Klein Cain's super-sophomore emerging as national recruit
Having an ear to the ground as it relates to Houston football recruiting, you hear things early.
"Have you heard about this kid dominating the Klein Little Leagues?" which turns in to "You have to see this kid… in the seventh grade."
I've heard it for nearly two decades working for Rivals.com and finding VYPE a decade ago. Street legends of kids dominating the pre-varsity landscape. Most fizzle out, but the name Jaydon Blue continues to trend.
The 5-foot-11, 190-pound sophomore RB has all the tools to be an elite recruit under the direction of coach James Clancy at Klein Cain.
New school Klein Cain is in its embryotic stages, but coach Clancy has a sophomore class that is loaded that includes Blue, WR Matthew Golden, QB Carson Roper and DT Lukia Rawls. Golden is a can't-miss DI inside WR, who will start receiving offers in before the end of the season.
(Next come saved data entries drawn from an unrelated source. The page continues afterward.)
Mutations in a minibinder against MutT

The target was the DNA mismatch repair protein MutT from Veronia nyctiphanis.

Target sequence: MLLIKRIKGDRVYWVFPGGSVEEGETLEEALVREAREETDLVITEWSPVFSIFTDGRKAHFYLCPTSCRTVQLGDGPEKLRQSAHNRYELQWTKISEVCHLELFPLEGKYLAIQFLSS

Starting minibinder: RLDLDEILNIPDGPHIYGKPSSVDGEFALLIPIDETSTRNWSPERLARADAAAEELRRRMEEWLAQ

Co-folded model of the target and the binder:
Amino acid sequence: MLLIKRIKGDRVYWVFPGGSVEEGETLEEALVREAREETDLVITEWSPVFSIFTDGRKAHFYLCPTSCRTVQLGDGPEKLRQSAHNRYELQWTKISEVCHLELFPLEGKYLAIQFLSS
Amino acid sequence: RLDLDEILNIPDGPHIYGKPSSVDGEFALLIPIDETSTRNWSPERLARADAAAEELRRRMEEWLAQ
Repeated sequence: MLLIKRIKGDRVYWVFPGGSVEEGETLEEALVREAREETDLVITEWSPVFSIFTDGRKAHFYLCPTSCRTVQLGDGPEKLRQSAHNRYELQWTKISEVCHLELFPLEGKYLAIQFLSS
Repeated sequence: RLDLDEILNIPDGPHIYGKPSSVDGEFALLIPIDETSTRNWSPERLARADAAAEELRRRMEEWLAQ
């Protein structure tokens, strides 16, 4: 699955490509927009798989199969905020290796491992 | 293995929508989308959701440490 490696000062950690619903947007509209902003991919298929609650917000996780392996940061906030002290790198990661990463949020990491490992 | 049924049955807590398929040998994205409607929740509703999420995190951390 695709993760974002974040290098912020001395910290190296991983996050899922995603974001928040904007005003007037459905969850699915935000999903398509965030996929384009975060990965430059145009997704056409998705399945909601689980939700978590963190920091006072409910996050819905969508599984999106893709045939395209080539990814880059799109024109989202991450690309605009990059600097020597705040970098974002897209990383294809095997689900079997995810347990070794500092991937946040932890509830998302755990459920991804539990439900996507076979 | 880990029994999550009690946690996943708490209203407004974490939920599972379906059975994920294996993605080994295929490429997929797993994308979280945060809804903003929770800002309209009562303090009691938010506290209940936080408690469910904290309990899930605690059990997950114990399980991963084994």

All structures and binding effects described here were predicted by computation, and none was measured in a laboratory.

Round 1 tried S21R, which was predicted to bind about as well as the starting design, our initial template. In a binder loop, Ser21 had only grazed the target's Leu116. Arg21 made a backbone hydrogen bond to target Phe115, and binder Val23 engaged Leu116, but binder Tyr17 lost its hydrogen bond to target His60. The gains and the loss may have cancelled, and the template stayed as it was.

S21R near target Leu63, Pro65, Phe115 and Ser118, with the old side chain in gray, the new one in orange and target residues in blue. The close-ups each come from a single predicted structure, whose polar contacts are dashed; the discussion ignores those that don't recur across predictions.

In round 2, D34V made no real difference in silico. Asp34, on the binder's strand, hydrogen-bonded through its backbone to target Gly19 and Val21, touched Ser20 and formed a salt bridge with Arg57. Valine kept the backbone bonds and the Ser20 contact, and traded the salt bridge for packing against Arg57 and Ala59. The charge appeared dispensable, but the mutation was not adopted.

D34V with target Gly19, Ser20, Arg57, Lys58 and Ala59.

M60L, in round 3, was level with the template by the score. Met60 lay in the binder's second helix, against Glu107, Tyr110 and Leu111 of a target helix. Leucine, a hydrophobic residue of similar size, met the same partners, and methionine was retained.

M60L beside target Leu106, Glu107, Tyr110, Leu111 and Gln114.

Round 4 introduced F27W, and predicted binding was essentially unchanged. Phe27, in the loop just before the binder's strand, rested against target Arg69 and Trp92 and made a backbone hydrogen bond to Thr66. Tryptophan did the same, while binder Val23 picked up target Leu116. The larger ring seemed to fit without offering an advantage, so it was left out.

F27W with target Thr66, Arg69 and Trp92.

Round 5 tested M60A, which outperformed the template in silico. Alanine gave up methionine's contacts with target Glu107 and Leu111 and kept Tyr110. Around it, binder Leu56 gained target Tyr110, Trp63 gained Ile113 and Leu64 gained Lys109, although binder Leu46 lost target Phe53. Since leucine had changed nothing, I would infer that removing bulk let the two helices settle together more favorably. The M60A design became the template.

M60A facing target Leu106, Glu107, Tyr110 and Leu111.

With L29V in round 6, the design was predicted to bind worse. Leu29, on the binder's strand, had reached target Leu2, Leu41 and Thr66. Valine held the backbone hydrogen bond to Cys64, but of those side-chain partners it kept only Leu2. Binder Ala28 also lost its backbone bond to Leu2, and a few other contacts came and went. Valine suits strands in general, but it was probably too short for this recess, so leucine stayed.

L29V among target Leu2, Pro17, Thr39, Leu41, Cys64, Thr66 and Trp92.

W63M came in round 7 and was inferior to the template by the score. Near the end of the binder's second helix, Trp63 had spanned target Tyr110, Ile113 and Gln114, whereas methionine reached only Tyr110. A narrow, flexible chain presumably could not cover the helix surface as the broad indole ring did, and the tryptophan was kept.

Roper is going to grow into the position and has huge upside, while Rawls is a run-stopping tackle.
"Blue is special and he's going to play football as long as he wants to," Clancy said. "What he did on the freshman football field last year was just stupid."
His talent has translated to the varsity level, having rushed for over 320 yards and a pair of scores in two games, but it was his 10.65 time in the 100-meters as a freshman during a track meet that shocked the recruiting world.
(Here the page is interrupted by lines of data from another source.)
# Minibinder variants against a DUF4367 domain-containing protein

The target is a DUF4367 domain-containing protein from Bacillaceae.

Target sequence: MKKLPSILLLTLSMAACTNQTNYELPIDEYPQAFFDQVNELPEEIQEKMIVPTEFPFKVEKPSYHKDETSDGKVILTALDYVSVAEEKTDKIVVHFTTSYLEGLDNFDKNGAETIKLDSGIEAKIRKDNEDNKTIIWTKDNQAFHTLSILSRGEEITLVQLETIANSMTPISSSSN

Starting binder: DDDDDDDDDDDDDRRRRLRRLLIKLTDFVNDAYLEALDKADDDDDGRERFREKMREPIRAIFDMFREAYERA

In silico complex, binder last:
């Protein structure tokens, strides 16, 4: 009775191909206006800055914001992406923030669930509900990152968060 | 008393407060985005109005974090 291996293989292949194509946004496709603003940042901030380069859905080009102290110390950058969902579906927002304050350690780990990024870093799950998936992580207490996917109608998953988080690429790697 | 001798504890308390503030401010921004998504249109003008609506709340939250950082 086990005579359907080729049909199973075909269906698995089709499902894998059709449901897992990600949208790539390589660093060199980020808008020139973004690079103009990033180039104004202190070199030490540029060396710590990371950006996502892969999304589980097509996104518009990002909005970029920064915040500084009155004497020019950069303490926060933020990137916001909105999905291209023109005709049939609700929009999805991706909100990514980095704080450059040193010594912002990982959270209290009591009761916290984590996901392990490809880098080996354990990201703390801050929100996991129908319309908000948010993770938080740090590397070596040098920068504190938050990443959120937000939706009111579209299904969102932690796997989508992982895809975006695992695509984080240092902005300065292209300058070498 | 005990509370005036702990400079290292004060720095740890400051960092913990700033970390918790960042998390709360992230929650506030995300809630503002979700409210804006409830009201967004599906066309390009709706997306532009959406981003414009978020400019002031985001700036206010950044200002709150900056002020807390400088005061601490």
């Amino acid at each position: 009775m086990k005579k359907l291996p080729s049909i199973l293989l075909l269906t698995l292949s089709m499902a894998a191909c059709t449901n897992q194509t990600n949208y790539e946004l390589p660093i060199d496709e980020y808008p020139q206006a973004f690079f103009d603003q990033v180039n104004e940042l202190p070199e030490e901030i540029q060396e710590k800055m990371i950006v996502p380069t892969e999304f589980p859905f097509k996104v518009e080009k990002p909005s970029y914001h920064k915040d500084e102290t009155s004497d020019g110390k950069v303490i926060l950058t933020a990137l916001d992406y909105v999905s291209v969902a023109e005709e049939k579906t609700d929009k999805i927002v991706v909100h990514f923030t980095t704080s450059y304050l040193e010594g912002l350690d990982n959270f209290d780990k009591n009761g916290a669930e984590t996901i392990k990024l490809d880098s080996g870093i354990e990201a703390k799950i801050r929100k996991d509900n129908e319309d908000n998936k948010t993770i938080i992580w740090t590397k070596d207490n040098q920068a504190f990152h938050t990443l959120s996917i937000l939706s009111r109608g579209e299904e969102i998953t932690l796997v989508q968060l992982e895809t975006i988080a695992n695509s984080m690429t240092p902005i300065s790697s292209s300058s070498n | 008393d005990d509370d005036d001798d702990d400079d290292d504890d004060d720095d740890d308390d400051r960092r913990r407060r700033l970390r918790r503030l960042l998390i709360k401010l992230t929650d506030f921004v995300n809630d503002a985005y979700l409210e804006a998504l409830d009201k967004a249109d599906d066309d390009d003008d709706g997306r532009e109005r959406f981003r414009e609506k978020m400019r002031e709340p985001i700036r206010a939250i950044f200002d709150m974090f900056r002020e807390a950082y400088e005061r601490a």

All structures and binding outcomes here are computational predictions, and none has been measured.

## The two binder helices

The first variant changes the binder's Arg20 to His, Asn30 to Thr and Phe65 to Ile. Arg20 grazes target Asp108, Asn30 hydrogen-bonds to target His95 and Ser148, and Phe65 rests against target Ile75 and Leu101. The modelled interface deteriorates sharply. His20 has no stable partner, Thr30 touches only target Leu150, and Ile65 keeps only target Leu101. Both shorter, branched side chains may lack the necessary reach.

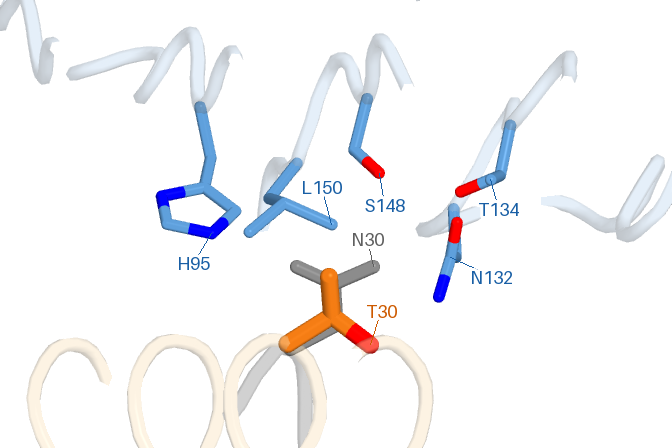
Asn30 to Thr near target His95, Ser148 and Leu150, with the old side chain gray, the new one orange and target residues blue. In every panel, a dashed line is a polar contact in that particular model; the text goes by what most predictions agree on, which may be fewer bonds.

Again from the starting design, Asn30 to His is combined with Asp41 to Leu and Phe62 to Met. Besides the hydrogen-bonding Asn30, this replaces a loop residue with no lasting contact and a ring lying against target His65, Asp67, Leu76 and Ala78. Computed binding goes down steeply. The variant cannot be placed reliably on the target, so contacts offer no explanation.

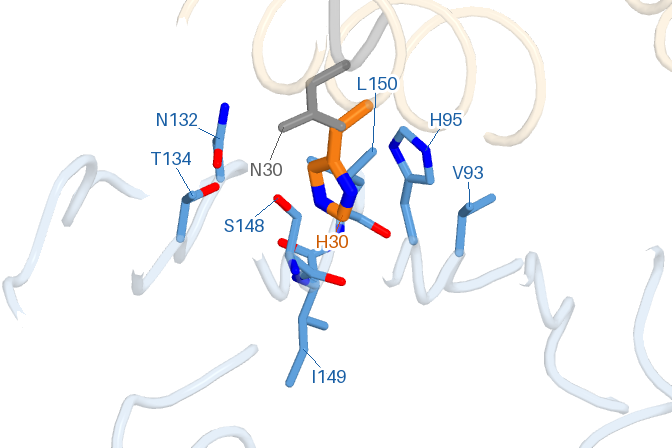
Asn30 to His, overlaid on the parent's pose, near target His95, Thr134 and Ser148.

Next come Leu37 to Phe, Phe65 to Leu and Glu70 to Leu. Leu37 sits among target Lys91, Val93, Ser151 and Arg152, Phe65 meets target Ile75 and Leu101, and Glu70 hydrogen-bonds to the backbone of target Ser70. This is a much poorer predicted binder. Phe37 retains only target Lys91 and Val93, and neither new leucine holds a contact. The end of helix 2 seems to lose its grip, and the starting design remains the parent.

"He had that momentum coming off the track season and every college coach coming in here wanted to see him," Clancy said. "He has great awareness as a running back. He's a football junky from watching a ton of film to arguing with his buddies about Fantasy Football."
Boom, he gets an offer from Arizona State.
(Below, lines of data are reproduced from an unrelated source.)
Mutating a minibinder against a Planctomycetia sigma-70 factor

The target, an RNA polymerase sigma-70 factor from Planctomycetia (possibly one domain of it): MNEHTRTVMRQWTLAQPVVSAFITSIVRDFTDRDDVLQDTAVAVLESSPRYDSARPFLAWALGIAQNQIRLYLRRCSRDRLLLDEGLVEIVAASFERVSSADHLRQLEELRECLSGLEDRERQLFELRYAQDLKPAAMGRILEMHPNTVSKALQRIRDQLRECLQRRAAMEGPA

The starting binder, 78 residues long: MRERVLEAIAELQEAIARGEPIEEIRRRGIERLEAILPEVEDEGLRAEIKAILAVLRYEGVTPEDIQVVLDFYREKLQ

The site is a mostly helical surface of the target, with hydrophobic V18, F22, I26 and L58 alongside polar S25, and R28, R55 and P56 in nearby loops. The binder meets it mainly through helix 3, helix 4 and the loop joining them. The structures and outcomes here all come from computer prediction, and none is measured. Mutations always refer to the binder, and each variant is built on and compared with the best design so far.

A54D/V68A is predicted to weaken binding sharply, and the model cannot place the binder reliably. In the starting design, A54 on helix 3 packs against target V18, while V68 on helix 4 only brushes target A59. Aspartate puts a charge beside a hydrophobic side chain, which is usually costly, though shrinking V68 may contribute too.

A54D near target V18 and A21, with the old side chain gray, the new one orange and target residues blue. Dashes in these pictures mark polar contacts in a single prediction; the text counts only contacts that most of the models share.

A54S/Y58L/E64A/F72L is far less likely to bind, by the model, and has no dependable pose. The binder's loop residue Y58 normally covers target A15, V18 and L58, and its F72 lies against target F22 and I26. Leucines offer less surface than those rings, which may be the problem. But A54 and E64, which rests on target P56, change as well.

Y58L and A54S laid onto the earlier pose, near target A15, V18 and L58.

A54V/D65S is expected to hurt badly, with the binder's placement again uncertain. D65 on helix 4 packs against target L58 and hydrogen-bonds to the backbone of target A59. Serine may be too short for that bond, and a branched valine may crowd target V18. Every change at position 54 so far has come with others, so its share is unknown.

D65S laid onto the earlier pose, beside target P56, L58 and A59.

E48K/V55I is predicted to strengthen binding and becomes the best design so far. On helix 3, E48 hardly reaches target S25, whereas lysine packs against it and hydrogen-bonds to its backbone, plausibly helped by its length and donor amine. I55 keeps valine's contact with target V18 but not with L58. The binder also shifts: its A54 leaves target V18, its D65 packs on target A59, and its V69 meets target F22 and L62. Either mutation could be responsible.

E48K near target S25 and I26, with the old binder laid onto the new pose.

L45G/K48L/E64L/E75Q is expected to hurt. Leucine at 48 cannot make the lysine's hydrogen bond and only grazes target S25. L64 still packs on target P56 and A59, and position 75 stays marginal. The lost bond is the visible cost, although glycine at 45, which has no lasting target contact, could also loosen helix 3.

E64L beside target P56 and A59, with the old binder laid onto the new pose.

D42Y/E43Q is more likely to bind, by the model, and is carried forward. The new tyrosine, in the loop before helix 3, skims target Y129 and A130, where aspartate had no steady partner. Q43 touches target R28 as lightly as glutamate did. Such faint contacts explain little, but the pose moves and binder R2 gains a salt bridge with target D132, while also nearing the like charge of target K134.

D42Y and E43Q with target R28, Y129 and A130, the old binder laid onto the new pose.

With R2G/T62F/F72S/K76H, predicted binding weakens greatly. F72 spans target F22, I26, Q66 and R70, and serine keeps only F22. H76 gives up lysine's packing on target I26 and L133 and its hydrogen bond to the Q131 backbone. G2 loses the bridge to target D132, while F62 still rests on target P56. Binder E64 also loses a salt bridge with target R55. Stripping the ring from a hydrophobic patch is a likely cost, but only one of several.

"I told coaches who came to see him that if you don't offer him, it will be too late," Clancy said.
The cat was let out of the bag Saturday 7th in Austin after the LSU vs Texas game. Coach Tom Herman came to Blue and gave him a "real" offer.
"I've been on Jaydon since he walked on this campus," Clancy said. "Even in the seventh grade, I've was on him, just preaching. Why? Because I knew where this was going."